Families First Coronavirus Response Act
This bill compelled companies with less than 500 employees to provide 80 hours of paid sick leave related to the coronavirus to their workers. This includes quarantine and taking care of a family member who has the virus. It also provides free coronavirus testing (but good luck finding a place to get a test) and emergency leave to care for a child whose school has closed.
This bill is as complex as its full name: The Coronavirus Aid, Relief, and Economic Security Act. This $2 trillion (yup, with a “t”) package includes direct payments to individuals and families. If you had not already filed your taxes in 2018 or 2019 electronically, you are likely still waiting for your check. It also expanded unemployment benefits.
The part of the CARES act that could have helped small construction companies was the $349 billion in Small Business Administration (SBA) backed loans. Unfortunately, language in the bill has allowed more sophisticated and less needy “small” businesses to qualify for the cheap cash – including hedge fund management companies and law firms. The money has already run out.
If you have a mortgage, contact your lender right now. You should be able to get a three-month deferment if you are furloughed or laid off. Or, if you are a small construction company struggling to hang on. Each lender has different rules, but your goal is to get those payments tacked on to the end of your mortgage. Since you likely have a low-interest loan, this is cheap money.
The CARES act included a moratorium on evictions from federally-financed rental homes. This represents about 25% of all rentals. States and cities have also imposed moratoriums on evictions. Contact your local or state government to find out if you have this protection available to you.
If you are furloughed, you likely still have health insurance. Once you lose your job, you should be eligible for COBRA. But it tends to be expensive. Another option is the Affordable Care Act (ACA). If you recently lost your health insurance or expect to lose it in the next 60 days, you should qualify for special enrollment. (This means that even though open enrollment is closed, you may still be able to apply.) Most people will qualify for credits that greatly offset the premium. And, your kids may qualify for Medicaid. Visit www.healthcare.gov to learn more.
Status of Construction Industry
There are several construction projects that are considered essential. They include:
- Essential infrastructure repair and maintenance.
- Healthcare operations or expansion.
- Affordable housing.
- Public works.
- Temporary housing.
- Securing construction projects that are being closed down.
- Construction related to buildings that house essential businesses.
Although lawmakers and President Trump have talked about a large infrastructure bill to stimulate the economy, nothing appears to be in the works. The focus, understandably, is dealing with the crisis in front of them.
It is being reported that a deal is close to being struck on a fourth bill. It’s not clear if this is officially a “CARES 2” act. It is mainly focused on providing more funding for small business loans.

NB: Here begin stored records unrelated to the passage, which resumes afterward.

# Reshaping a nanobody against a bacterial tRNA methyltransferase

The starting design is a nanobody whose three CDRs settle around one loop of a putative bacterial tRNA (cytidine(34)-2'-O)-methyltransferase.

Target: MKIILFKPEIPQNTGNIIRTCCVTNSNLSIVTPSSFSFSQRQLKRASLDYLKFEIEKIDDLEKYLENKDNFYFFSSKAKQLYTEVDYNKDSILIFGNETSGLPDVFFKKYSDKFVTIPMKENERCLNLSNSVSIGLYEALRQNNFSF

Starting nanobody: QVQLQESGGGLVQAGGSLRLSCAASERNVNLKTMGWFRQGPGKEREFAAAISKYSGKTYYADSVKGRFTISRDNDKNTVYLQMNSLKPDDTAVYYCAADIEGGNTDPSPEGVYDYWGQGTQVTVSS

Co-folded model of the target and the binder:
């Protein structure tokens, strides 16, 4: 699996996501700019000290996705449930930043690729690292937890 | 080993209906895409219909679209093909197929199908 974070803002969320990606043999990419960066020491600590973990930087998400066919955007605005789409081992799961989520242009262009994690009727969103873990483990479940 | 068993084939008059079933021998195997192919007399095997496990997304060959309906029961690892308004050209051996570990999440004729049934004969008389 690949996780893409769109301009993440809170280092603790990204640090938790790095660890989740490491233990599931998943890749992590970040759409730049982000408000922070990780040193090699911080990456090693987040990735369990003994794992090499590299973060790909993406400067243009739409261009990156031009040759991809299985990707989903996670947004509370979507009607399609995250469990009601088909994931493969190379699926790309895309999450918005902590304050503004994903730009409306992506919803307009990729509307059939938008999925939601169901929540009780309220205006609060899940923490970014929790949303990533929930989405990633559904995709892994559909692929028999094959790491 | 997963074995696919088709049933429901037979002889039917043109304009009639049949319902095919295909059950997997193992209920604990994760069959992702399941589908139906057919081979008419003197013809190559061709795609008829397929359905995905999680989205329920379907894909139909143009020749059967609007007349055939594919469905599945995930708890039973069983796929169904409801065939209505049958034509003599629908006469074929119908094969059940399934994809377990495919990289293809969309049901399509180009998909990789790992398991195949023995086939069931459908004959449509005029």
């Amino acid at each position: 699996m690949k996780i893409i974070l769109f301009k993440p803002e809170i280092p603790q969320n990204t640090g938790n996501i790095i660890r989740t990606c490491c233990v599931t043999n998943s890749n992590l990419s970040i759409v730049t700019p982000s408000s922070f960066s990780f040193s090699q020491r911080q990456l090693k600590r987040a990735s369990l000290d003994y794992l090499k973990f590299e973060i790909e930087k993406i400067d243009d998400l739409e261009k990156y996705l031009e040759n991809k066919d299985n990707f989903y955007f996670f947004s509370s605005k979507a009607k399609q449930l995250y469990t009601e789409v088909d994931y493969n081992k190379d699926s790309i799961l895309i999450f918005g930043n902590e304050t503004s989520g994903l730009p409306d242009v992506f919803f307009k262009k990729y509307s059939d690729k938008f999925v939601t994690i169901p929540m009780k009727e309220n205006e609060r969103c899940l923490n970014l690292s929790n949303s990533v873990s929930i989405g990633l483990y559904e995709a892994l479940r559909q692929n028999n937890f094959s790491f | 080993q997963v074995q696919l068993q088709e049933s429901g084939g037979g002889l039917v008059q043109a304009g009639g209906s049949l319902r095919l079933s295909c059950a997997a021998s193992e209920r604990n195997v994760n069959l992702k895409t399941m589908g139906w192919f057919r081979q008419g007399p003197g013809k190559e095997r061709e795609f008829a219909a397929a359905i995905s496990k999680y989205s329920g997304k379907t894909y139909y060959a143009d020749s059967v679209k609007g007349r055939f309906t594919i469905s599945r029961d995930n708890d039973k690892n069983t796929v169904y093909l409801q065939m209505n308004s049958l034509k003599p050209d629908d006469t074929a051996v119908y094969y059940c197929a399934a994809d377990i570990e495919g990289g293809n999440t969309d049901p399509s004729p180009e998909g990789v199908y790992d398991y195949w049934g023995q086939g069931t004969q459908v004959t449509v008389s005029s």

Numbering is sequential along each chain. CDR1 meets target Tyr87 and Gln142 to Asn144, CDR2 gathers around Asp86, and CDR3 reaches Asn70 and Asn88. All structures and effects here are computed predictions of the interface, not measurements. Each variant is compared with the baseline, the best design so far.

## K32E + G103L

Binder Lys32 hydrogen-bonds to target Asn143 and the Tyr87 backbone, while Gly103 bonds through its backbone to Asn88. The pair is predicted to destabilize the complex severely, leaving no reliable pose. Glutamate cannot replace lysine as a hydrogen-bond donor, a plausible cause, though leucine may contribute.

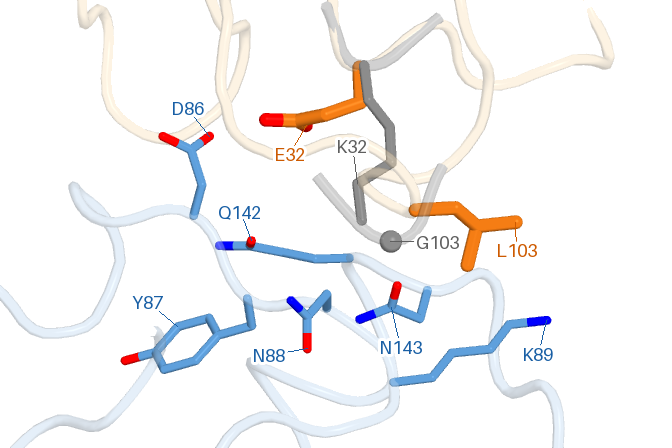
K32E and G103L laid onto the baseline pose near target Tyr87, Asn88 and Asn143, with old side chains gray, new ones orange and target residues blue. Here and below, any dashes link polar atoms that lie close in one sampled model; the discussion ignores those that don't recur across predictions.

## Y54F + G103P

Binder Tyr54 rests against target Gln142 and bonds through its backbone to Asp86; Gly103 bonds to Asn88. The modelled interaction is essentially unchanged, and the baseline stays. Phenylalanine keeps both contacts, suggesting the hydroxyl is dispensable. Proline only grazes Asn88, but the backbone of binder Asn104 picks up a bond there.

Hopefully, it will ensure that actual small businesses are getting the money. It is also expected to provide funding for hospitals and coronavirus testing.
This is the time to act. Take advantage of every opportunity to stay afloat. You are in the company of – and in some sense competing – with millions of Americans. We are indeed all in this together. This coronavirus has knocked many of us down, but help is here. It may not be perfect and more is needed, but it beats the heck out of nothing.
The numbers vary somewhat depending on the source, but about 40,000 Americans have died from coronavirus. Social distancing is meant to flatten the curve. Where it is being implemented, the numbers are going down. Where it is not, the numbers are going up. It’s that simple. We are begging you to stay home and, if you must go out, wear gloves and a mask. You are protecting yourself, but more importantly, you are protecting others. Rumors and myths abound, but it is best to listen to the experts. Educate yourself about the virus and how to protect yourself, your family, and your community.